The photograph was one in a series my sister Sarah had created called “Some Very Short Films.” This one was titled “Dinner with Baba” and featured my mother-in-law along with my sister’s children and mine. My mother-in-law, I remembered, was a recent widow at the time the picture was taken. She was where I was headed. How did she survive? When I would ask how she was doing, she’d say she was fine. So many new things – the opera, the symphony, the ballet – to occupy her now that she’d moved to Philadelphia. She very rarely spoke of my father-in-law. I sensed a relief in her that she was free to do as she wanted without coaxing her husband to go out. How would I be? I knew I’d have no relief at Peter’s absence. I wouldn’t have a newfound sense of freedom. My mother-in-law and I were different people, with different husbands. But both widows in the end.
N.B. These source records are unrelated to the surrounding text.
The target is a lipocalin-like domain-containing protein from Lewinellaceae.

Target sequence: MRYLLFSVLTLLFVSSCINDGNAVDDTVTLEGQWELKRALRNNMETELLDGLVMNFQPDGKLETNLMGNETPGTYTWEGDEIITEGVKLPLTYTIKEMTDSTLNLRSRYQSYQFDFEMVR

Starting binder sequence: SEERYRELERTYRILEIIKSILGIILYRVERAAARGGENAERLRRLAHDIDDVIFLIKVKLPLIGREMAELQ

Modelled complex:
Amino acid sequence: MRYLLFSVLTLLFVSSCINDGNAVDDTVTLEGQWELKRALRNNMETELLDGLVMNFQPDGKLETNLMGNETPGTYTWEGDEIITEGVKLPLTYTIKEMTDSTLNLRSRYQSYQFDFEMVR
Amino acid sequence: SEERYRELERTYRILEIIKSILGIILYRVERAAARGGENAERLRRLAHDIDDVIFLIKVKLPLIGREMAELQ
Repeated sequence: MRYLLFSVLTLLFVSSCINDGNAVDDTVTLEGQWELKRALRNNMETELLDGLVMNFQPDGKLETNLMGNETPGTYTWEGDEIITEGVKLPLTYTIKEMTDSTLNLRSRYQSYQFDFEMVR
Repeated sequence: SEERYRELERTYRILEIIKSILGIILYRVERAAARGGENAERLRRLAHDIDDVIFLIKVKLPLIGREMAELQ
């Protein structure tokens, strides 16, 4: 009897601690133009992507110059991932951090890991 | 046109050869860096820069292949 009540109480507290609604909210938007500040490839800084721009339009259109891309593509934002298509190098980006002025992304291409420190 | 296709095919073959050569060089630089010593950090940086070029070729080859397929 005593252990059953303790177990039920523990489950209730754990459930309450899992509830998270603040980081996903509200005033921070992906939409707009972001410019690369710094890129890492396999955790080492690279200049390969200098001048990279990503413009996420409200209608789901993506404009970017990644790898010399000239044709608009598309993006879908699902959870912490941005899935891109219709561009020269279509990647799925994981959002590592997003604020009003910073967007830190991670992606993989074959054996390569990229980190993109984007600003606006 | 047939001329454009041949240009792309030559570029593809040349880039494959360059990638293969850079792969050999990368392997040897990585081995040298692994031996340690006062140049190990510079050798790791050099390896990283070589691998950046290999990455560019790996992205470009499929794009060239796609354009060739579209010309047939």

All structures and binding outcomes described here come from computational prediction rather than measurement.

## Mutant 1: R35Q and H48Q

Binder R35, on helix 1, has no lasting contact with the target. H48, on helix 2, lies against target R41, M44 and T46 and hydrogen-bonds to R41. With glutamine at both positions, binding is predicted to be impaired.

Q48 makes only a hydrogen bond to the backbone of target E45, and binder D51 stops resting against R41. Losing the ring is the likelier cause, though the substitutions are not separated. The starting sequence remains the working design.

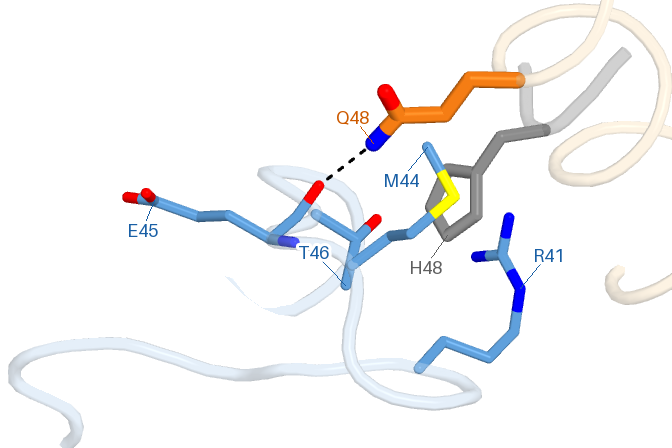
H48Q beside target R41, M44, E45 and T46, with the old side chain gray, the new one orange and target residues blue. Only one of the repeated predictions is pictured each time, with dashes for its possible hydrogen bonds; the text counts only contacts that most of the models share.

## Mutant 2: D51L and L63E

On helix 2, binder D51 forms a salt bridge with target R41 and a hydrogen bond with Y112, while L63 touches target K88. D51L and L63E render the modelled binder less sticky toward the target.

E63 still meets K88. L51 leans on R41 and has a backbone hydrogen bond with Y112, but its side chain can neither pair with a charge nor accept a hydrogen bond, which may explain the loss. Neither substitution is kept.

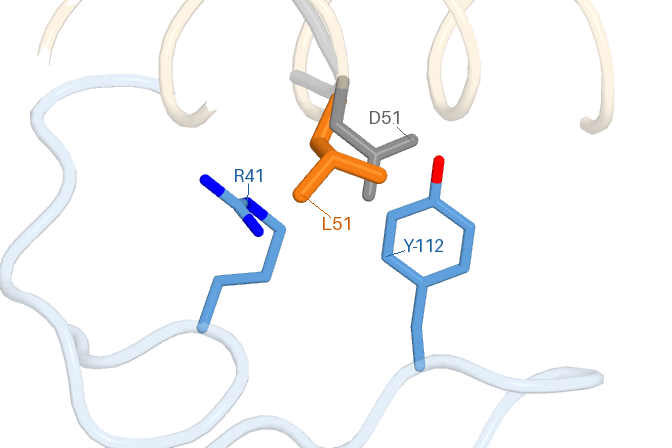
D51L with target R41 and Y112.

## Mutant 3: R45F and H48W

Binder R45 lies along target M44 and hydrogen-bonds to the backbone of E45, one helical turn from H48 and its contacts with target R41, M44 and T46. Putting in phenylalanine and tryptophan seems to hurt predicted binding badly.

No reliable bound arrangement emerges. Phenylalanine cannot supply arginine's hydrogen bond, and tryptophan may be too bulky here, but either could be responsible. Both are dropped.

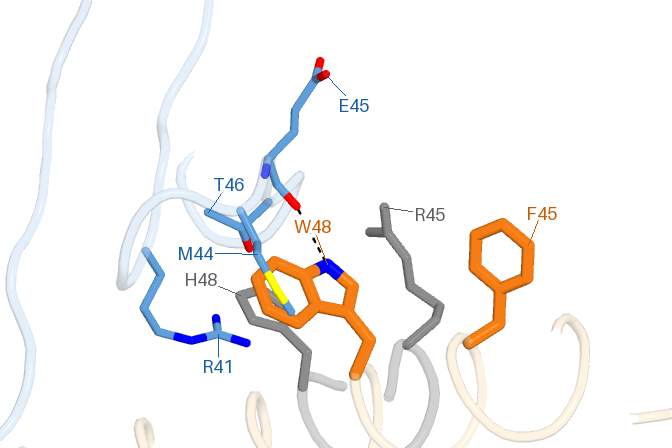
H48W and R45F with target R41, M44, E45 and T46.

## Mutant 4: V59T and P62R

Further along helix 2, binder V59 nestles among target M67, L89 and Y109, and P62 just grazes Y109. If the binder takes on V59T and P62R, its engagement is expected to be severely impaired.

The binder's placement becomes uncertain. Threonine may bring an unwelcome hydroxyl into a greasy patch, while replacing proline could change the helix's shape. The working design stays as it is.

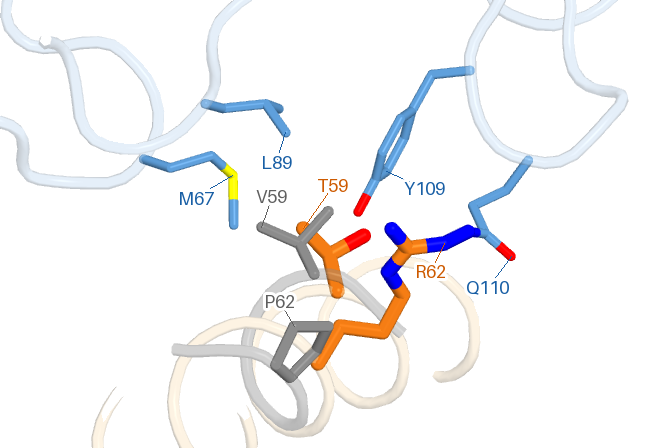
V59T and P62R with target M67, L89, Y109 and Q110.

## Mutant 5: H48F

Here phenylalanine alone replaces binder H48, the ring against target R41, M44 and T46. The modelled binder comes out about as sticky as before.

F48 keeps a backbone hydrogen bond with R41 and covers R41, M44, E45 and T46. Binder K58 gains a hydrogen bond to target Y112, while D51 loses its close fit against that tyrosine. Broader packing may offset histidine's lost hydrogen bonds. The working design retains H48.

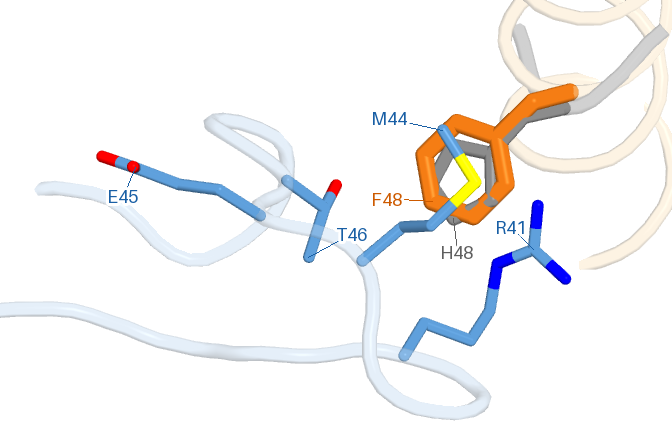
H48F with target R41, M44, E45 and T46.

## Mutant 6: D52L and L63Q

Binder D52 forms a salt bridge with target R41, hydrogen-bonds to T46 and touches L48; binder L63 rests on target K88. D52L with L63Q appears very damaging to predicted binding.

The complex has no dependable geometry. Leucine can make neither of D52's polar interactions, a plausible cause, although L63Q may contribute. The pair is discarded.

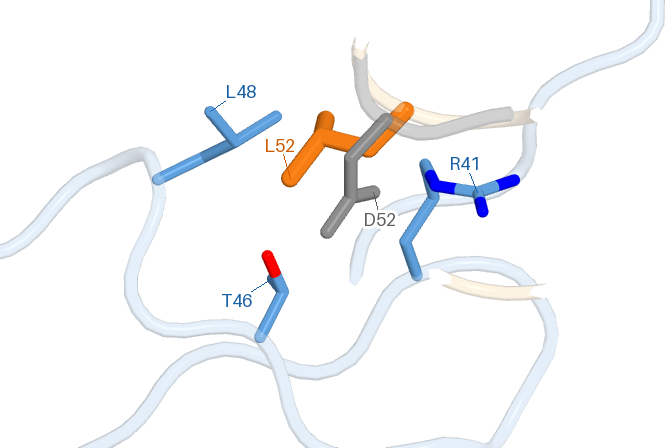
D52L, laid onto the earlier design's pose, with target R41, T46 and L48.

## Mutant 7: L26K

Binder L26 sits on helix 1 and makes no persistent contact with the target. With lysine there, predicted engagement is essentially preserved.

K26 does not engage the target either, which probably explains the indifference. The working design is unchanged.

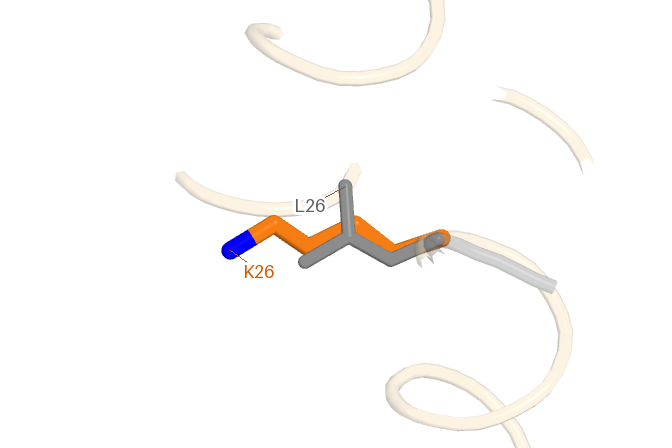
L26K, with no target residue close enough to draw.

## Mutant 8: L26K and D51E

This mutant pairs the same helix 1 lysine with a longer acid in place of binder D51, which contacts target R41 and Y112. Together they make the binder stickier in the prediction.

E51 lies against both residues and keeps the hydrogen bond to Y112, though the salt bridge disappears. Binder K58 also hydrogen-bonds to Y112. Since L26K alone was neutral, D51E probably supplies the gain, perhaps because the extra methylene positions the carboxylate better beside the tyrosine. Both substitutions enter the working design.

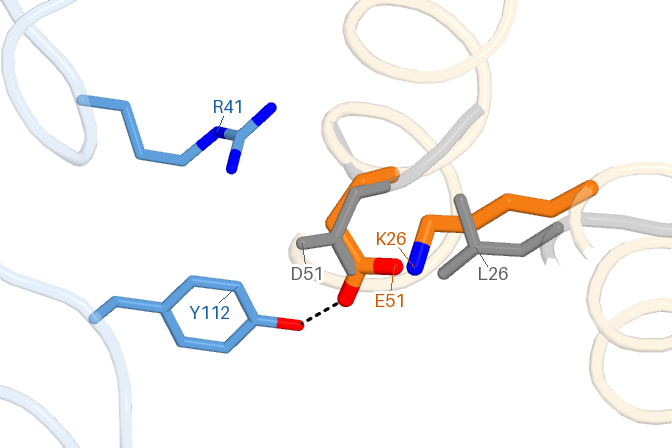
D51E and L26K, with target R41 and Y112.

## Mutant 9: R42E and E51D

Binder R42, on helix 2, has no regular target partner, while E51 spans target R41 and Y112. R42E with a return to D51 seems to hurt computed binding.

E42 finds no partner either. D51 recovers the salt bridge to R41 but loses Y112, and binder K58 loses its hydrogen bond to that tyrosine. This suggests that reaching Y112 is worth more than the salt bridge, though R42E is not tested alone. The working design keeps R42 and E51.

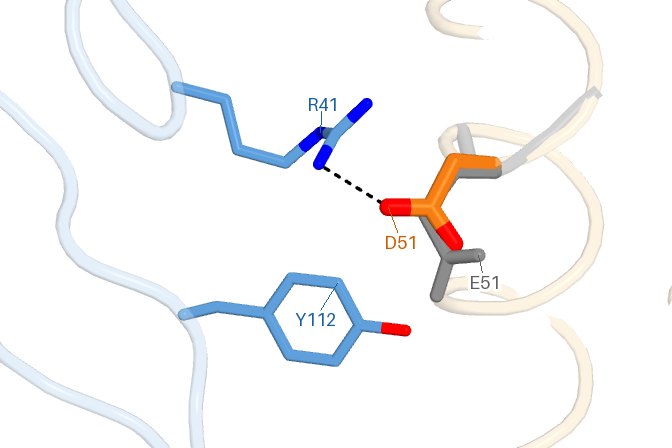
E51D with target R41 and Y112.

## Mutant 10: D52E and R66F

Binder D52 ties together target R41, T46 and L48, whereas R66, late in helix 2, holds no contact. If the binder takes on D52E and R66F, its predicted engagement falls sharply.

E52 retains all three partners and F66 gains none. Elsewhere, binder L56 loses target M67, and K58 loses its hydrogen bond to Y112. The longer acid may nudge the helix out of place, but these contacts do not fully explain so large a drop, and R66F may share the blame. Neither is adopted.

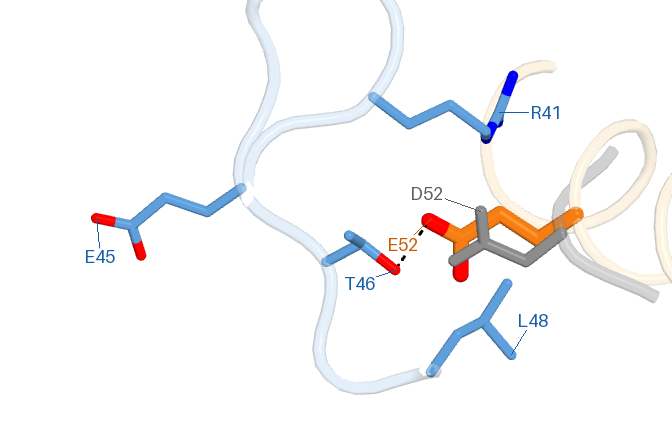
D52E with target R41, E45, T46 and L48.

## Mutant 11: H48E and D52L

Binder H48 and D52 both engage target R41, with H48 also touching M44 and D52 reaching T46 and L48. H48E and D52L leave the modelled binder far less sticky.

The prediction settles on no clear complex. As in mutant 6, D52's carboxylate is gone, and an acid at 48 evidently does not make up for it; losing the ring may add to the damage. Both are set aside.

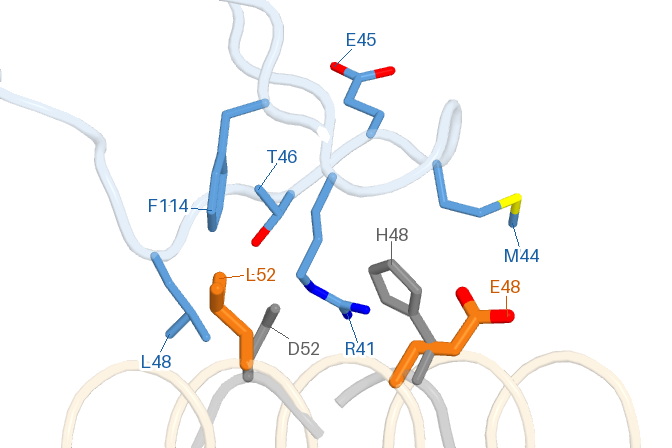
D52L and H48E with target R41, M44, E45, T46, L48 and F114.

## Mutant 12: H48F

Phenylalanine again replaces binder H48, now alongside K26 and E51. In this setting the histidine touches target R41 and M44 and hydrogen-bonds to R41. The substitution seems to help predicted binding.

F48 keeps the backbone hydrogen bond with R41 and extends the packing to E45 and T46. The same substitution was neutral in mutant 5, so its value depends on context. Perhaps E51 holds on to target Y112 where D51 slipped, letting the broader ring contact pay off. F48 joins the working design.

On the back of an envelope I began to write an essay about how she was after her husband’s death, an essay about my being a widow-in-waiting searching for how to be after my husband’s death. My mind was quiet as I returned to the day that photograph was taken. Instead of the fears or regrets that usually populated my mind, ideas arose, connections were revealed. I’d found a place of stillness in which I could see the bigger picture in the tilted picture.

The practice of mindfulness meditation helped me let go of what could have been done in the past to prevent my husband’s cancer and let go of my fears of what was going to happen after his death, if only for fifteen minutes a day. It gave me a place to just be. It grounded me firmly in the present with all its disasters and joys, so that I could truly be there with my husband in his final months as I witnessed him letting go, as he stopped working, driving, cooking. End-of-life hospice is to be in the present moment. The past is gone; there is no future. Just this moment, this meal, this look, this embrace.

Mindfulness also gave me the unexpected gift of writing, even in crisis, a way of being there for myself. A way to witness my own grief. A way to connect with all the widows who came before me and who would follow me. A way to create something outside myself.

Imagination

Since my husband’s death, I’ve made meditation and writing my daily practice. This is how I am as a widow. This is how I survive. This practice sustains me, keeping me calm and grounded, as well as connected to my creativity. When I close my eyes and breathe, I create space for my imagination. Without it, it doesn’t matter if I have a room of my own or a cabin in the woods in which to write for a couple of years. Because without it, there would be no stillness, no quiet, no escape from the constant noise in my head. Just this moment, this practice, this breath, this word.